**WHAT IS NEEDED**
Within the entries below, find the portion that opens with the line containing "H:F32N+H:N52Y laid onto" and closes with the line containing "## Step 8: H:P99A+L:S30L". Retype that portion exactly and only.

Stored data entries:

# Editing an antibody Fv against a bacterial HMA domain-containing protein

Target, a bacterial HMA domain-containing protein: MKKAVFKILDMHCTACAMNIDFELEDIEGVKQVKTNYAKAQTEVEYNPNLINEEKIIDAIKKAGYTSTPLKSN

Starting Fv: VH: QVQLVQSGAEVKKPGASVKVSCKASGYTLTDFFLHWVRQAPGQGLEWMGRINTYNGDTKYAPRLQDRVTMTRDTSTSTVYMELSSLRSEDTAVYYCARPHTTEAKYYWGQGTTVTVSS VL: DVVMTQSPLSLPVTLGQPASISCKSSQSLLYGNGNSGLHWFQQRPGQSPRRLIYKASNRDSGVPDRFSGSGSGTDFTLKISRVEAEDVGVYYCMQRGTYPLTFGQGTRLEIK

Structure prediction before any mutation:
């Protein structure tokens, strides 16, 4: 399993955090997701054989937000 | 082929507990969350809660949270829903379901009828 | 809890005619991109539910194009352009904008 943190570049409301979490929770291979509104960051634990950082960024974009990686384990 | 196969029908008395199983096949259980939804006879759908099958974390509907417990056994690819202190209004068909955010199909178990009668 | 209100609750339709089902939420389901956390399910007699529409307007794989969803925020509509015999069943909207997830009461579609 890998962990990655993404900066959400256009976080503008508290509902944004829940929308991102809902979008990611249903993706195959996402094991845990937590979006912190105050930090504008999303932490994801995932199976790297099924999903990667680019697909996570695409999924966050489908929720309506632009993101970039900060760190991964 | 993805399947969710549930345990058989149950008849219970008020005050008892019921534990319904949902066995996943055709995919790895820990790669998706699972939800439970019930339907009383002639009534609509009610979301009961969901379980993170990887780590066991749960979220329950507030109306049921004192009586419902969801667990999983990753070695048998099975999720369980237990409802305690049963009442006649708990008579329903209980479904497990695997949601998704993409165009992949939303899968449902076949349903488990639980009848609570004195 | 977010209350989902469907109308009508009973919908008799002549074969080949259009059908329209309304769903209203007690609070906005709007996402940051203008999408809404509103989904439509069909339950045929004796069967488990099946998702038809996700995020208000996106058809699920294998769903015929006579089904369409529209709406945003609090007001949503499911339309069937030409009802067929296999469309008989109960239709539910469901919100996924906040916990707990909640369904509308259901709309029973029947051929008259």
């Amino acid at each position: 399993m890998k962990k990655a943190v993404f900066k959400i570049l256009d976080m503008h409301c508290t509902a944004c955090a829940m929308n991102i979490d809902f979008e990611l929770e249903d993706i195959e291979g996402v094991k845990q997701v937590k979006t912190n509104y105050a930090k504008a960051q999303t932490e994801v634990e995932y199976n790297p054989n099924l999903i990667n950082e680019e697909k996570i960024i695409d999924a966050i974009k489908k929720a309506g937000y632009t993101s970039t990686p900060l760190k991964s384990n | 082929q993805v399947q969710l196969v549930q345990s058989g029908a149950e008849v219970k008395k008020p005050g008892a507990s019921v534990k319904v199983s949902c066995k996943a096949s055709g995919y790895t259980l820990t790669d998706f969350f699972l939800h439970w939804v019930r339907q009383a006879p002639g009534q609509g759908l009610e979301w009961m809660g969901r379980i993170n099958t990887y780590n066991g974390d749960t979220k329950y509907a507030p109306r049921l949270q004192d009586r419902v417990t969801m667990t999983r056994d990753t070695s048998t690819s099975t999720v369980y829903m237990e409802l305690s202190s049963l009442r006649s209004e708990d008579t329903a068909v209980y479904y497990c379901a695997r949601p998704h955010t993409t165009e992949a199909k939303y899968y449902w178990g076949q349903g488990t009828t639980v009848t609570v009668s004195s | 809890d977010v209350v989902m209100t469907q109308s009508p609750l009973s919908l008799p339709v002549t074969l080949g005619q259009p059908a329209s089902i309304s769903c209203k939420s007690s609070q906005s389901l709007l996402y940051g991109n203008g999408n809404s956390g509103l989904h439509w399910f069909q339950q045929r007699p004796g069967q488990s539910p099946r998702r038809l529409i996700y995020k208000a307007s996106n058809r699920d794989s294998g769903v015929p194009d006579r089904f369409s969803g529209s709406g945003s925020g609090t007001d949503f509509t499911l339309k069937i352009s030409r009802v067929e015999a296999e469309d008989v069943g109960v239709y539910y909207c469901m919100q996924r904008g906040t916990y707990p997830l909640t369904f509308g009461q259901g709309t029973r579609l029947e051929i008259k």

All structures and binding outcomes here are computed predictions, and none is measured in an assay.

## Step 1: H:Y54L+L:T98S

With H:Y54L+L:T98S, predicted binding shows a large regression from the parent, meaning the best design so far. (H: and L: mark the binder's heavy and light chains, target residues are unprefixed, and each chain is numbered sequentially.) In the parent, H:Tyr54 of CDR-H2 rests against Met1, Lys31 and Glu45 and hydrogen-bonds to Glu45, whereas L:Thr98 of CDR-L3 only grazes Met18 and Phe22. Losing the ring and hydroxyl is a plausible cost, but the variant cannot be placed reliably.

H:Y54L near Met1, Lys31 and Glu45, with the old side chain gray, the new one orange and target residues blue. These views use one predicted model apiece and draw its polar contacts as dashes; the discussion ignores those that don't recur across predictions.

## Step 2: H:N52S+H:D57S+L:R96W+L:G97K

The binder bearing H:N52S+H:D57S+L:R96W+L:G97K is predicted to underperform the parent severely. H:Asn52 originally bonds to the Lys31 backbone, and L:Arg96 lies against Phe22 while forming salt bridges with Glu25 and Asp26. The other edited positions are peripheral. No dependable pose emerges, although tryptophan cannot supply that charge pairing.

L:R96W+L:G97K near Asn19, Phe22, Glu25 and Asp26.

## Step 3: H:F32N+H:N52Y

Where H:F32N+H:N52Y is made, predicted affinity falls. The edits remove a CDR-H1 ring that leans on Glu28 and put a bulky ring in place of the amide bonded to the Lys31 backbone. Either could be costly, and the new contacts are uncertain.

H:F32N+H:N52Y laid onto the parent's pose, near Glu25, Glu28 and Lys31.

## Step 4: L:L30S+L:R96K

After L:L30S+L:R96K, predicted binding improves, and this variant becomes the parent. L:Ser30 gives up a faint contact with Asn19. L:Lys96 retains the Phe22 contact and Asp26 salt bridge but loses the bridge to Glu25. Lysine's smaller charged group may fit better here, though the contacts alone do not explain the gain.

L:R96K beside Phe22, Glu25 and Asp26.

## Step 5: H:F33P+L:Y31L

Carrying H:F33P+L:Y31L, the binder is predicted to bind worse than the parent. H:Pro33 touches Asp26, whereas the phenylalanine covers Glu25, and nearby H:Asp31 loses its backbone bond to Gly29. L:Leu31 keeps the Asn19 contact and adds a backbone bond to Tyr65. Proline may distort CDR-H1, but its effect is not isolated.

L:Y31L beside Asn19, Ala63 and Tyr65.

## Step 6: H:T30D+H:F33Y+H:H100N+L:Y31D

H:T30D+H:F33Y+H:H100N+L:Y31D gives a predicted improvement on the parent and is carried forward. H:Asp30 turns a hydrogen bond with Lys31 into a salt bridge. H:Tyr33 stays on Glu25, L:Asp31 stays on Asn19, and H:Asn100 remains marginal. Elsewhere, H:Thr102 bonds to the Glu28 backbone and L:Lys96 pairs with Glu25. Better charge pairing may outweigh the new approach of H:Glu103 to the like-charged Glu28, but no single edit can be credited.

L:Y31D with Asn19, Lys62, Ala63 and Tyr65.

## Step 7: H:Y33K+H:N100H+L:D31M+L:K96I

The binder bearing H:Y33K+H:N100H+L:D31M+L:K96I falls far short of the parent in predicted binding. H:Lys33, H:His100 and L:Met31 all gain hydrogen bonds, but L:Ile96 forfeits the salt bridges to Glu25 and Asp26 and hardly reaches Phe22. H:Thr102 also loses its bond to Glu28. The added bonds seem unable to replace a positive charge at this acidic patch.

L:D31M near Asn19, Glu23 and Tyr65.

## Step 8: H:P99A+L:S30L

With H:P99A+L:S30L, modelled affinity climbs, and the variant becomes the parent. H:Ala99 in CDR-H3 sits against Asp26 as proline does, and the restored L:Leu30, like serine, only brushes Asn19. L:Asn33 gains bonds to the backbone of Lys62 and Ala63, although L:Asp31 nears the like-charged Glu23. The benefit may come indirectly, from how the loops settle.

---

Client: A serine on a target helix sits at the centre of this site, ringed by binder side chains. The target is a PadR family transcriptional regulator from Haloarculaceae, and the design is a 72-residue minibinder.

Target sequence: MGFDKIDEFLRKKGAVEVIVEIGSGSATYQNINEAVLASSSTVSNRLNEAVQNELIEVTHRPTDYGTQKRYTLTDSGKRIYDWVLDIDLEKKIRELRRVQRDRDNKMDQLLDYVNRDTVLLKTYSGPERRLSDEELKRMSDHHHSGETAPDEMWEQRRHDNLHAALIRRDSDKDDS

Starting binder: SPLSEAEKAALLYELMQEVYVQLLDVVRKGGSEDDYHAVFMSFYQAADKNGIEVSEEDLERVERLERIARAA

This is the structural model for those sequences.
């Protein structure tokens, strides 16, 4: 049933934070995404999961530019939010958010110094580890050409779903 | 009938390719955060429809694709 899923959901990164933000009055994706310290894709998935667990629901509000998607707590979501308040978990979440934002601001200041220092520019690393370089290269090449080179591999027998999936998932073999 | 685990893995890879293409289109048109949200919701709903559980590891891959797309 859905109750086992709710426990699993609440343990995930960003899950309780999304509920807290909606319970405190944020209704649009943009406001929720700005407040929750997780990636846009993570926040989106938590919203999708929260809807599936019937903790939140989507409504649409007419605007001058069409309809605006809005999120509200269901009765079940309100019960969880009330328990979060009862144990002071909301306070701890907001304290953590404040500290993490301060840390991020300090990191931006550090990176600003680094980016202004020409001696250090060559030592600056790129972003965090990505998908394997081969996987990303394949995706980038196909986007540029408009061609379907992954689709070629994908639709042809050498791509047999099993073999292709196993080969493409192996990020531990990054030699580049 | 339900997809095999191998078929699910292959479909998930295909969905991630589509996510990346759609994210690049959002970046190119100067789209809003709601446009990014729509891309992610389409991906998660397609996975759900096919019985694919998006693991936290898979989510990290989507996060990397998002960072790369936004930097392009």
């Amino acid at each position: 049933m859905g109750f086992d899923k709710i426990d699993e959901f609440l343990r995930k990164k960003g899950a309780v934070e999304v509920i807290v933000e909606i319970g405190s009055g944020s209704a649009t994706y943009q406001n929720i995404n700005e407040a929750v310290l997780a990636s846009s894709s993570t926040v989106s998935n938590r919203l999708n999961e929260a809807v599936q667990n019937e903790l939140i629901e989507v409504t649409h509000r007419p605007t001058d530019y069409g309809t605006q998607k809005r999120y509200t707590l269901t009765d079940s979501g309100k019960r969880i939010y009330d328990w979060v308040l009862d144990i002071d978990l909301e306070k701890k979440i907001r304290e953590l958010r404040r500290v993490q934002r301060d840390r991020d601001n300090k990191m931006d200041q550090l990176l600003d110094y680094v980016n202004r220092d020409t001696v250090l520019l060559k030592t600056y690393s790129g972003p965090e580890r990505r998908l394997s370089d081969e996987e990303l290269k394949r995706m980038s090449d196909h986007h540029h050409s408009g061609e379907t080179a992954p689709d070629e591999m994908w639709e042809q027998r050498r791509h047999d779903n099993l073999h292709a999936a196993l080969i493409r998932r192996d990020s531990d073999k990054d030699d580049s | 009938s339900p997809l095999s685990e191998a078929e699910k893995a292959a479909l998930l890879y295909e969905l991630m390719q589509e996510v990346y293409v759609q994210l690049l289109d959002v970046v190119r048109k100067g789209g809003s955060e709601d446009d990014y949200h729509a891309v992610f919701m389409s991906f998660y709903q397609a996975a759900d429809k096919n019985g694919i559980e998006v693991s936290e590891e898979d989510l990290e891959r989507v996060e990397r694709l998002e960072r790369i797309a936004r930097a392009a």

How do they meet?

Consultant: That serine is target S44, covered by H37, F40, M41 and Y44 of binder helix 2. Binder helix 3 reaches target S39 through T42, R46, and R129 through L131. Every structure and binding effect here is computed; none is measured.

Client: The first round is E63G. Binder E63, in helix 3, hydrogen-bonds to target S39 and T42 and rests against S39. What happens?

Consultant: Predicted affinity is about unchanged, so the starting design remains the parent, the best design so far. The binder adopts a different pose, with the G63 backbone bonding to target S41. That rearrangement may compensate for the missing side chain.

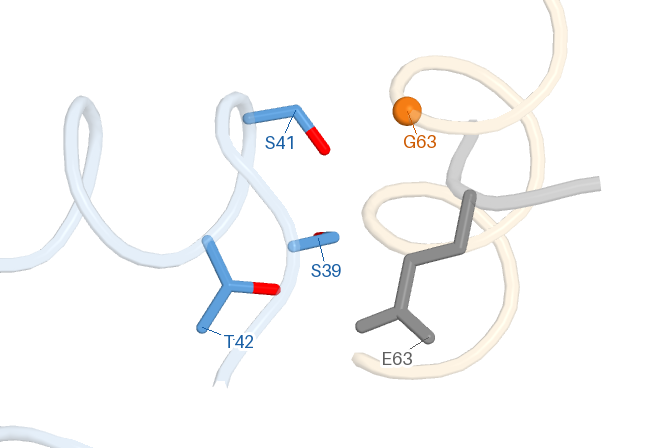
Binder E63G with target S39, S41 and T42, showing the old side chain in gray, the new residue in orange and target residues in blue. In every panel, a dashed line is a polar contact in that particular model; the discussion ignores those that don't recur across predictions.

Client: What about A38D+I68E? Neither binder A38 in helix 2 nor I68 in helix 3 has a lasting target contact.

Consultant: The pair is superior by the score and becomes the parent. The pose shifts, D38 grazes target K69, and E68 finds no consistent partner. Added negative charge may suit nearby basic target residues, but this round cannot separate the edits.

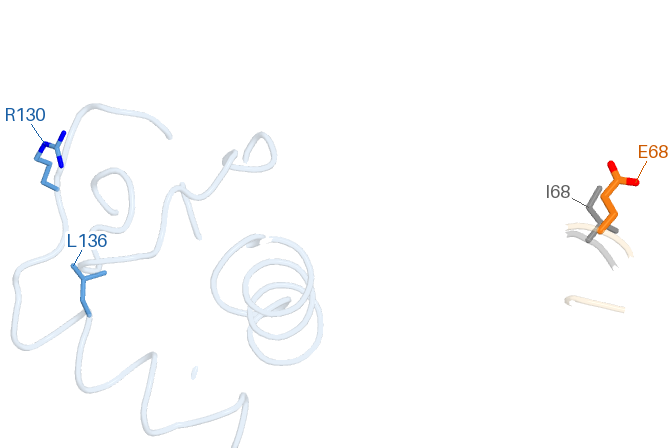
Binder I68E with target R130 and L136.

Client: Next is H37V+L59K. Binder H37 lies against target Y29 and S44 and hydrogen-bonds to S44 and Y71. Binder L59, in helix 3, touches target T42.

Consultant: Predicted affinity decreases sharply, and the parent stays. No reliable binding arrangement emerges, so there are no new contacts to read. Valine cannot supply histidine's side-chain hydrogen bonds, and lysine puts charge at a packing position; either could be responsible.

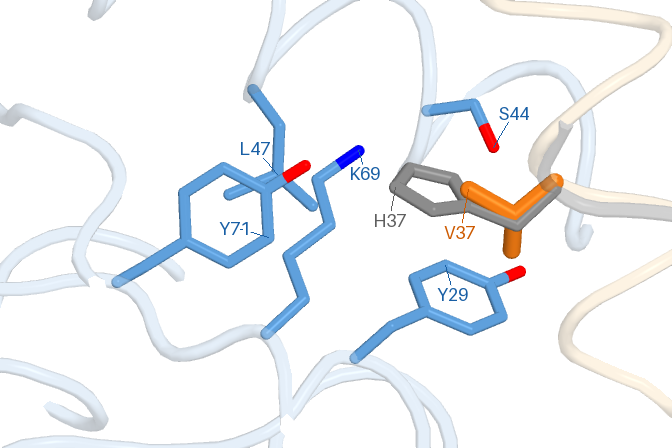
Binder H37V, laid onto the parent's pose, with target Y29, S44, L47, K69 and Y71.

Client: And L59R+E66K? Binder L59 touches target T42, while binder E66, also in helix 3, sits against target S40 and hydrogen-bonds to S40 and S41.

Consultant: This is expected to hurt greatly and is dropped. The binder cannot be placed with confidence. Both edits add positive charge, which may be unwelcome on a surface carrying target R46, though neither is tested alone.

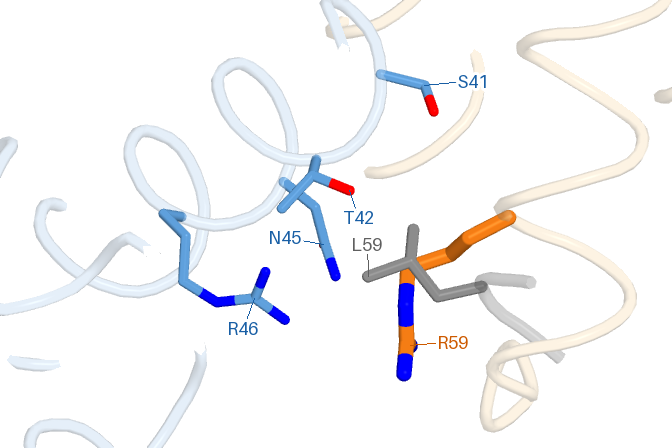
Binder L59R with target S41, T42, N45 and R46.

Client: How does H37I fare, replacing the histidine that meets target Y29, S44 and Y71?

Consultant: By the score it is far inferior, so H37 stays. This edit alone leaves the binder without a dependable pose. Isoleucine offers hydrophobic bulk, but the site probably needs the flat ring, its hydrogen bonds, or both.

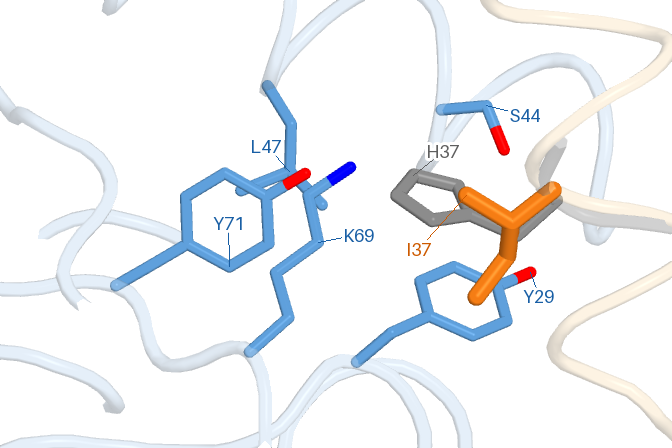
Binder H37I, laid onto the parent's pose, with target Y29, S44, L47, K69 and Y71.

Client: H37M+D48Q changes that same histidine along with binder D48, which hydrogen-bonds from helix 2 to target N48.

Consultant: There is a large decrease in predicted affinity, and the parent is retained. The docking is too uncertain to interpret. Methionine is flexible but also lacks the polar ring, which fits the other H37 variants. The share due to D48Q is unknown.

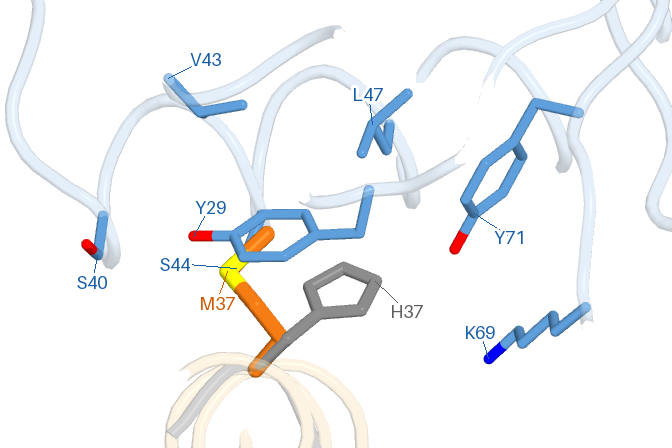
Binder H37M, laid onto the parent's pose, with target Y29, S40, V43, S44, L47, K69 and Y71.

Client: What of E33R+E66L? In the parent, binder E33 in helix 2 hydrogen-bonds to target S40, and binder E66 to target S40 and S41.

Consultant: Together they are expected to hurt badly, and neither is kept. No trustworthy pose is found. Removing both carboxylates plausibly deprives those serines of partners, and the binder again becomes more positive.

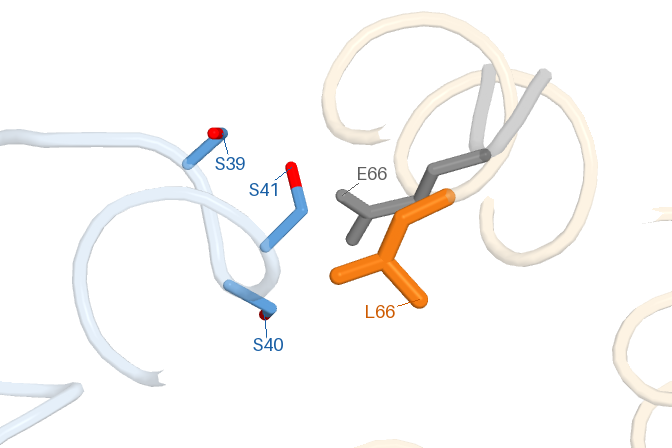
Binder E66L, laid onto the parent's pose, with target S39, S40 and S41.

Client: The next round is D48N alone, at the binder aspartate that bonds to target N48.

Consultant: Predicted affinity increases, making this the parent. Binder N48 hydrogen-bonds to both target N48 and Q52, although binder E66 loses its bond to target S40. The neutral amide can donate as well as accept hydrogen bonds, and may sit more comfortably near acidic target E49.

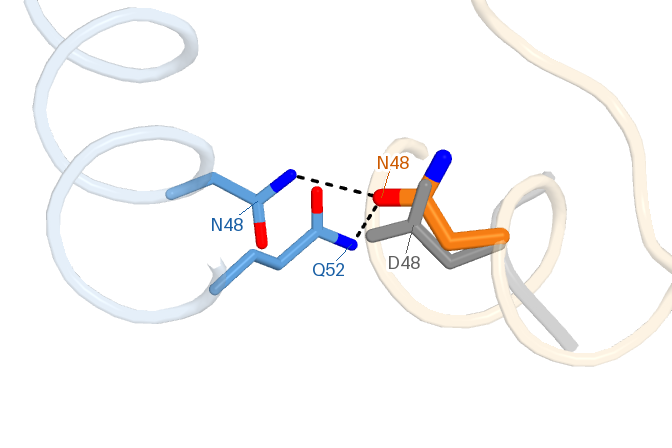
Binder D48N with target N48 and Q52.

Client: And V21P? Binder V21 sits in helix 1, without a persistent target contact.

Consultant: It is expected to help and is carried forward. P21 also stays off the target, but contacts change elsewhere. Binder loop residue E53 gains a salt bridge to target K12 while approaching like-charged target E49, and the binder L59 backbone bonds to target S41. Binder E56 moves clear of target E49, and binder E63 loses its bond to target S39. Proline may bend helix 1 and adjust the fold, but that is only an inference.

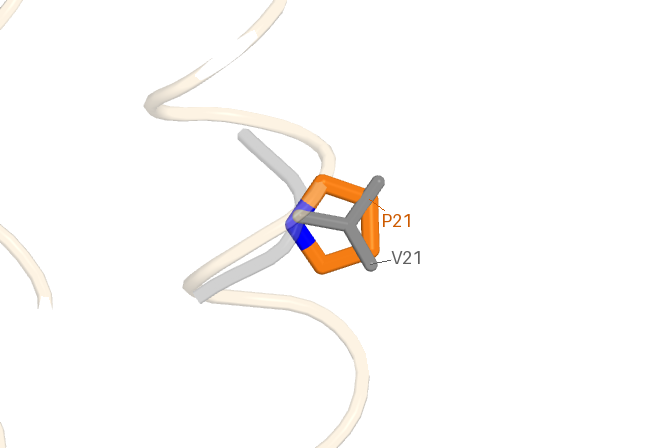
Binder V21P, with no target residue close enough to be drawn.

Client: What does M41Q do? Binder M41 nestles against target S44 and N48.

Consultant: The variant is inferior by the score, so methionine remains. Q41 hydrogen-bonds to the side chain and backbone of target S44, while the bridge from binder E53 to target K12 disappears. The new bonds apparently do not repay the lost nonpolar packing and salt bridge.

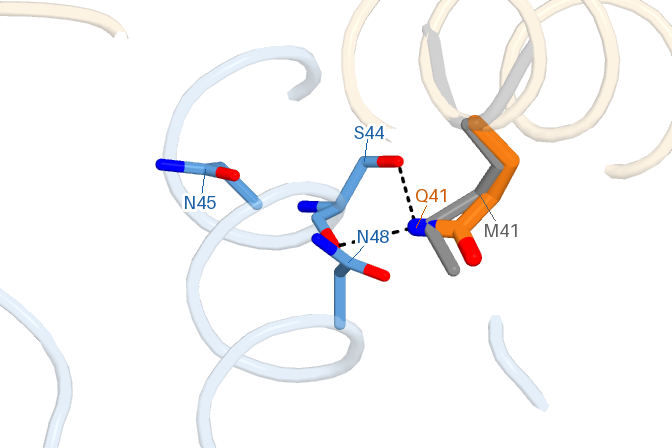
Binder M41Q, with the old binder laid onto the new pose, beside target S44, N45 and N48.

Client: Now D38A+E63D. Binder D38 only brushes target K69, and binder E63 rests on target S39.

**YOUR RESPONSE**
H:F32N+H:N52Y laid onto the parent's pose, near Glu25, Glu28 and Lys31.

## Step 4: L:L30S+L:R96K

After L:L30S+L:R96K, predicted binding improves, and this variant becomes the parent. L:Ser30 gives up a faint contact with Asn19. L:Lys96 retains the Phe22 contact and Asp26 salt bridge but loses the bridge to Glu25. Lysine's smaller charged group may fit better here, though the contacts alone do not explain the gain.

L:R96K beside Phe22, Glu25 and Asp26.

## Step 5: H:F33P+L:Y31L

Carrying H:F33P+L:Y31L, the binder is predicted to bind worse than the parent. H:Pro33 touches Asp26, whereas the phenylalanine covers Glu25, and nearby H:Asp31 loses its backbone bond to Gly29. L:Leu31 keeps the Asn19 contact and adds a backbone bond to Tyr65. Proline may distort CDR-H1, but its effect is not isolated.

L:Y31L beside Asn19, Ala63 and Tyr65.

## Step 6: H:T30D+H:F33Y+H:H100N+L:Y31D

H:T30D+H:F33Y+H:H100N+L:Y31D gives a predicted improvement on the parent and is carried forward. H:Asp30 turns a hydrogen bond with Lys31 into a salt bridge. H:Tyr33 stays on Glu25, L:Asp31 stays on Asn19, and H:Asn100 remains marginal. Elsewhere, H:Thr102 bonds to the Glu28 backbone and L:Lys96 pairs with Glu25. Better charge pairing may outweigh the new approach of H:Glu103 to the like-charged Glu28, but no single edit can be credited.

L:Y31D with Asn19, Lys62, Ala63 and Tyr65.

## Step 7: H:Y33K+H:N100H+L:D31M+L:K96I

The binder bearing H:Y33K+H:N100H+L:D31M+L:K96I falls far short of the parent in predicted binding. H:Lys33, H:His100 and L:Met31 all gain hydrogen bonds, but L:Ile96 forfeits the salt bridges to Glu25 and Asp26 and hardly reaches Phe22. H:Thr102 also loses its bond to Glu28. The added bonds seem unable to replace a positive charge at this acidic patch.

L:D31M near Asn19, Glu23 and Tyr65.

## Step 8: H:P99A+L:S30L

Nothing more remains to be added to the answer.